Assignment —
Show the lines of the material that contain the word "without".

Entries shown —

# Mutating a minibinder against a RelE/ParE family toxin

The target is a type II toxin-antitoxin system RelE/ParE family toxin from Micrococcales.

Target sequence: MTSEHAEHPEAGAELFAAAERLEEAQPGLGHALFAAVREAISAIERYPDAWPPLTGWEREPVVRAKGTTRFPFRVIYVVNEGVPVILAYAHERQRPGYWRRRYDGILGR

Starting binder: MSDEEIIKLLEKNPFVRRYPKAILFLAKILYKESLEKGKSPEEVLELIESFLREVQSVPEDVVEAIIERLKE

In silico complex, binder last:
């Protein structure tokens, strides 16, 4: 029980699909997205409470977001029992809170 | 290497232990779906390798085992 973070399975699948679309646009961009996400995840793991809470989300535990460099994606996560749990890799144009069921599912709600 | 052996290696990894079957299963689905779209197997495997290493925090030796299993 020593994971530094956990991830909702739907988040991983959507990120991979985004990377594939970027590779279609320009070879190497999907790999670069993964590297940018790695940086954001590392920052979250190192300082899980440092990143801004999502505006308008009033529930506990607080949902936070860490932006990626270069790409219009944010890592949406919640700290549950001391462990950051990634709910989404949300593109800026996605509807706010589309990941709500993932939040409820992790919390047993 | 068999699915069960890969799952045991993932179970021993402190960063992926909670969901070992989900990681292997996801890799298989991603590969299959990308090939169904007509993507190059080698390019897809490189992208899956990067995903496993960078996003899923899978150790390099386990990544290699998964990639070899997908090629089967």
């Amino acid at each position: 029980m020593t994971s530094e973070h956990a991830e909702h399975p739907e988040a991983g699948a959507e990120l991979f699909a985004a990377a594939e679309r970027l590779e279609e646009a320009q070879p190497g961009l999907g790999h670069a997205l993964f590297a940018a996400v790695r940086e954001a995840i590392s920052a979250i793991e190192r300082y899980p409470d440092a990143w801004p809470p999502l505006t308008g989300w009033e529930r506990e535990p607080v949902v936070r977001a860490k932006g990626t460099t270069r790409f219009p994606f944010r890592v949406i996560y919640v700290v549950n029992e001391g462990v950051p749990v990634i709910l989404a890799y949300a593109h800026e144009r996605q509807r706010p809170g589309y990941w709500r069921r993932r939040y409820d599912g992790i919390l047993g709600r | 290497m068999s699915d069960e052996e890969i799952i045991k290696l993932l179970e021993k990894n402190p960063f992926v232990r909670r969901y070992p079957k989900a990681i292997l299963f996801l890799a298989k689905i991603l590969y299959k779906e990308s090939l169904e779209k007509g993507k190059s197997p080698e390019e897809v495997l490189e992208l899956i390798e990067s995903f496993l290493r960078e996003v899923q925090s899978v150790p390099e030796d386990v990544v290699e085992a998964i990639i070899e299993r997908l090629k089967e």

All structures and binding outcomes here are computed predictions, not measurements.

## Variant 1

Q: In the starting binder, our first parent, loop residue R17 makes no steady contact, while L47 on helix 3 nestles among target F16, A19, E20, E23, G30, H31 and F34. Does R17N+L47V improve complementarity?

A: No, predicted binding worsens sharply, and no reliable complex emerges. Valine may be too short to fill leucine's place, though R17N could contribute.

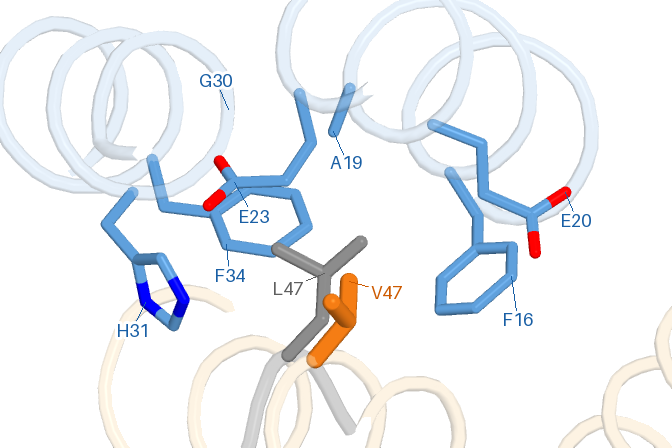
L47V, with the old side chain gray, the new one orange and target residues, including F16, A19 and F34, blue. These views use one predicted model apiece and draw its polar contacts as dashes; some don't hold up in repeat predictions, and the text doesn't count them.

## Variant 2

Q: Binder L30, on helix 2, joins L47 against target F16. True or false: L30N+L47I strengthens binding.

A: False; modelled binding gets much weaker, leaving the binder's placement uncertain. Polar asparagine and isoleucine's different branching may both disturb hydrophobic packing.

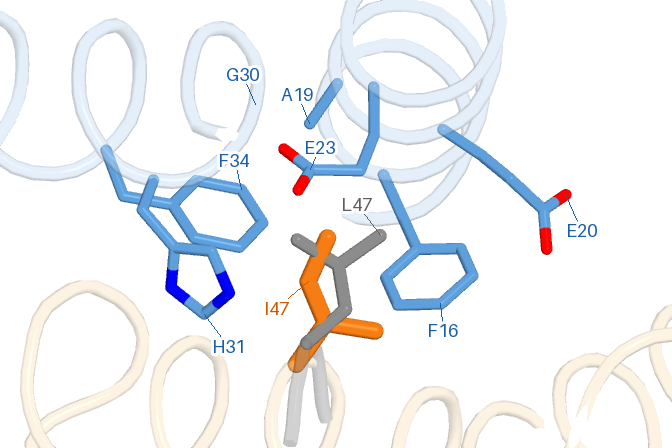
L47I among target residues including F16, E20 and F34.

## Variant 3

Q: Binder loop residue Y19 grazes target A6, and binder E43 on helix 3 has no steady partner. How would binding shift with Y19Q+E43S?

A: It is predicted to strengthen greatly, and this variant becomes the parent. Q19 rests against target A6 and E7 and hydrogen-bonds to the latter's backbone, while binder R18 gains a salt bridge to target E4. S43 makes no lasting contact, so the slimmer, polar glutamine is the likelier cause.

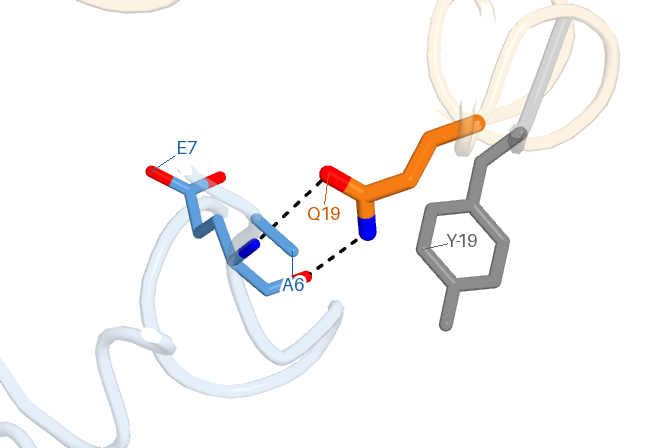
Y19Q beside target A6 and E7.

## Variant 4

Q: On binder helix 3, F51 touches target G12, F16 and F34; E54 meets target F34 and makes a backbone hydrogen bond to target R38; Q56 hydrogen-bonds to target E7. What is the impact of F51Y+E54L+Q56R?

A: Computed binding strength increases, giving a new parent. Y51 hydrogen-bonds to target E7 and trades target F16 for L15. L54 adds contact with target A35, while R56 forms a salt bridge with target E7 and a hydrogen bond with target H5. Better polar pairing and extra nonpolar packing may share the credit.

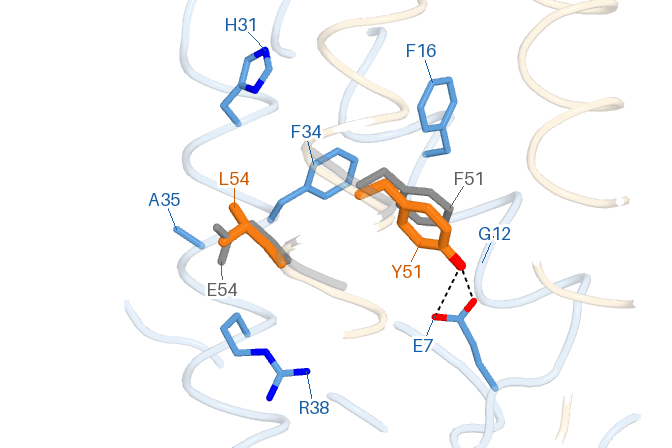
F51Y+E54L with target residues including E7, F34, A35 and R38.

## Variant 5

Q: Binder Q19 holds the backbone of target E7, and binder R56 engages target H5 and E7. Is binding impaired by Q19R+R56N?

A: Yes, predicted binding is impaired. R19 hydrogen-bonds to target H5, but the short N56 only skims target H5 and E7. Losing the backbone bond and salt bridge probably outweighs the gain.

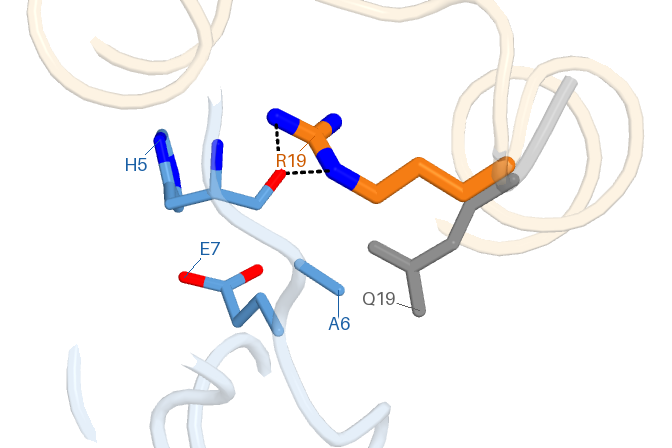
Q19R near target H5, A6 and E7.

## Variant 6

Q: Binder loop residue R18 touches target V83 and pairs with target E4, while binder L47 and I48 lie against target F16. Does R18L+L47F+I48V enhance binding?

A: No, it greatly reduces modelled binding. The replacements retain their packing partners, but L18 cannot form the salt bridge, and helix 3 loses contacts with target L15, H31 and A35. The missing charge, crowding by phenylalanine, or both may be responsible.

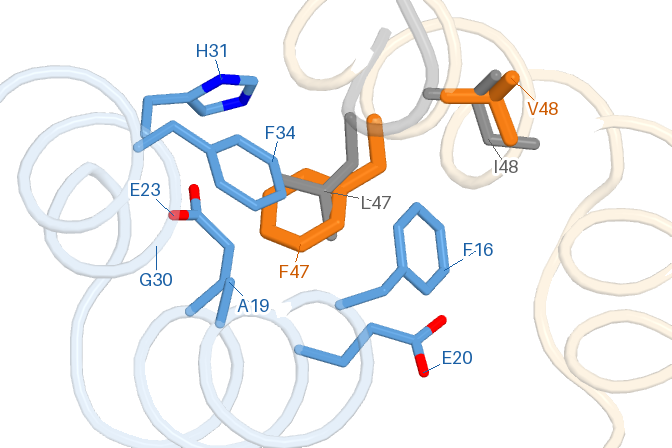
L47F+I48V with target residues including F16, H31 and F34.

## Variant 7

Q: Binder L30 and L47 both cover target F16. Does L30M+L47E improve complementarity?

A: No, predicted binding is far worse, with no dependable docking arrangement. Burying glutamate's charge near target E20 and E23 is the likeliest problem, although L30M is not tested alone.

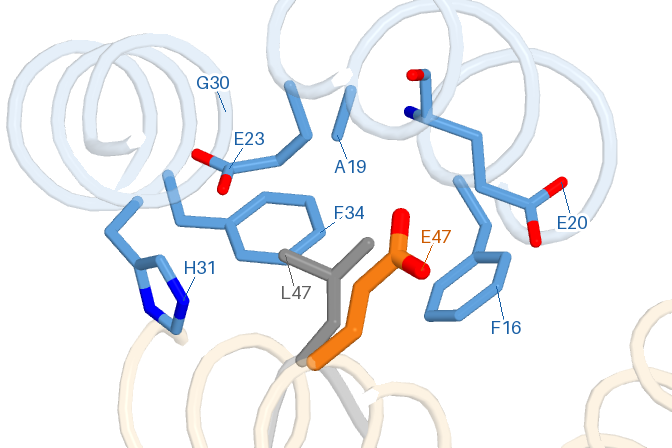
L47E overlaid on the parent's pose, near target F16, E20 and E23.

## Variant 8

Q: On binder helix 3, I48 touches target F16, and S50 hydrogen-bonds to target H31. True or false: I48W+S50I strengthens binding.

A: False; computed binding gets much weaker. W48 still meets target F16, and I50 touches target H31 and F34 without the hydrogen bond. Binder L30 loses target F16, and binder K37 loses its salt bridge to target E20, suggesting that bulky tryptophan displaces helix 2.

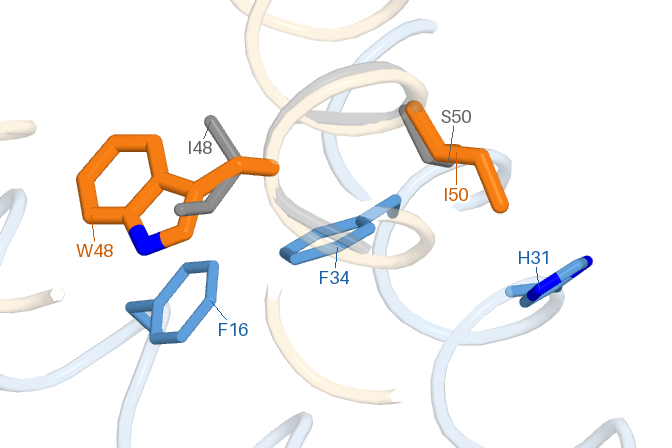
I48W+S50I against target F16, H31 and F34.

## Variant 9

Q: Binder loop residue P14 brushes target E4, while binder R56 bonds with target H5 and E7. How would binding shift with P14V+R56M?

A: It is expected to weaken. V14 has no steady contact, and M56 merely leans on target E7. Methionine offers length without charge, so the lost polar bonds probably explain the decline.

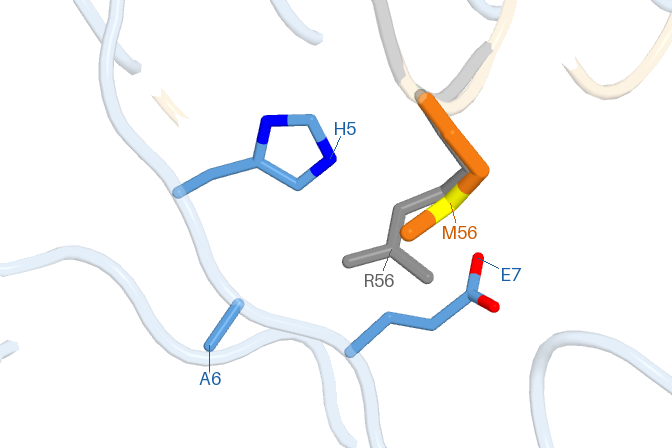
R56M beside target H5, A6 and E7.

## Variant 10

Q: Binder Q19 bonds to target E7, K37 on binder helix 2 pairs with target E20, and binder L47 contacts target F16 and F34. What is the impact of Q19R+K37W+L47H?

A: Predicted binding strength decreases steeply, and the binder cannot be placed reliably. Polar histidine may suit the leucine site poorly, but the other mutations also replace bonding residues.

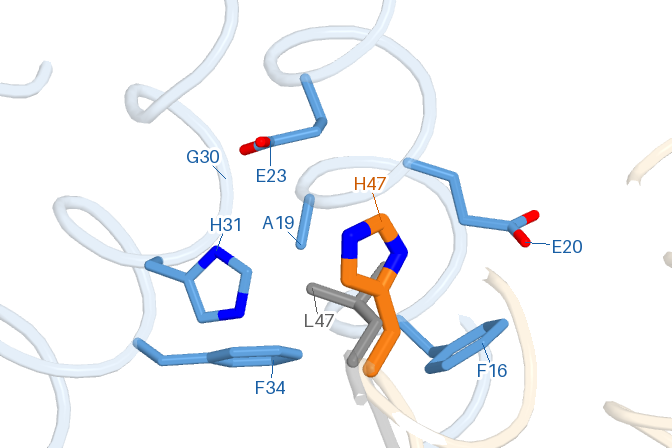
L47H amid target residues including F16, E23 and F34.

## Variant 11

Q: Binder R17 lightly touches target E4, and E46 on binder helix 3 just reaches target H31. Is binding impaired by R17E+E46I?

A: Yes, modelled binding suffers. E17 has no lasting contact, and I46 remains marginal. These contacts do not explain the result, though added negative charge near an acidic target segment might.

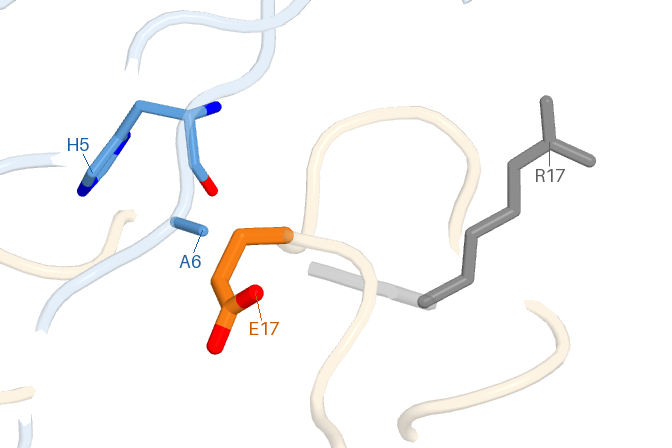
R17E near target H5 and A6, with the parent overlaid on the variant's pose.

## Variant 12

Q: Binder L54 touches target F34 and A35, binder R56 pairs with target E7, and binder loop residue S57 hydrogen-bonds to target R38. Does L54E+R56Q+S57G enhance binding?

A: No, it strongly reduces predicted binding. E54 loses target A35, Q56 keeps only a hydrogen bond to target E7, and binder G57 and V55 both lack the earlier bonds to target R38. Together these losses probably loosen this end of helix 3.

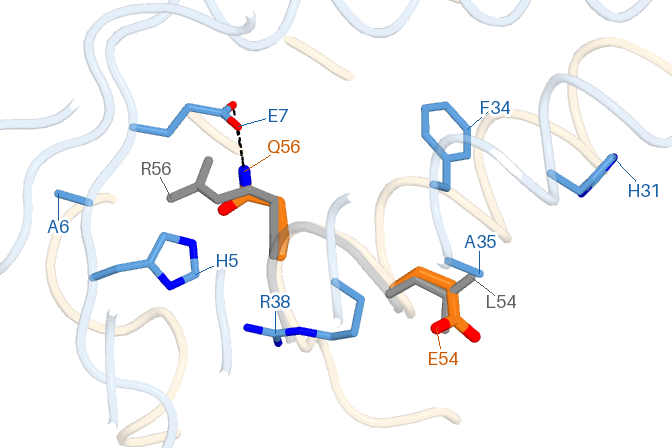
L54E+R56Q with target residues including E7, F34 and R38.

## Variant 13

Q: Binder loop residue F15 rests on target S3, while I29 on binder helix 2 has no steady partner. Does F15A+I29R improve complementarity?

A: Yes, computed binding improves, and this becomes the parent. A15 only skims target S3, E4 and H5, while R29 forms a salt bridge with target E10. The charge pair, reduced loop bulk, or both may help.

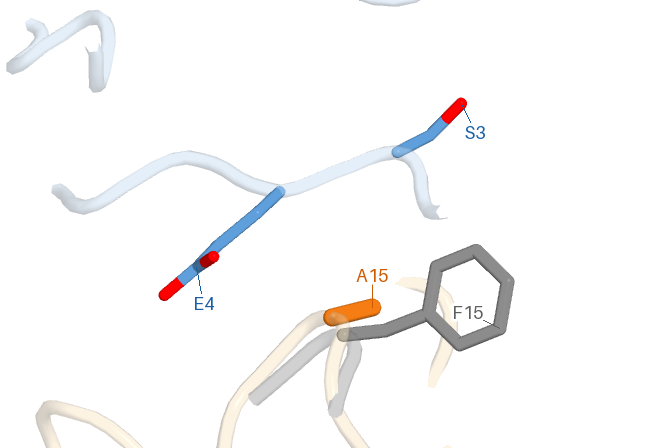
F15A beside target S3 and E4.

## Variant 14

Completed exercise —
A: False; computed binding gets much weaker. W48 still meets target F16, and I50 touches target H31 and F34 without the hydrogen bond. Binder L30 loses target F16, and binder K37 loses its salt bridge to target E20, suggesting that bulky tryptophan displaces helix 2.
A: It is expected to weaken. V14 has no steady contact, and M56 merely leans on target E7. Methionine offers length without charge, so the lost polar bonds probably explain the decline.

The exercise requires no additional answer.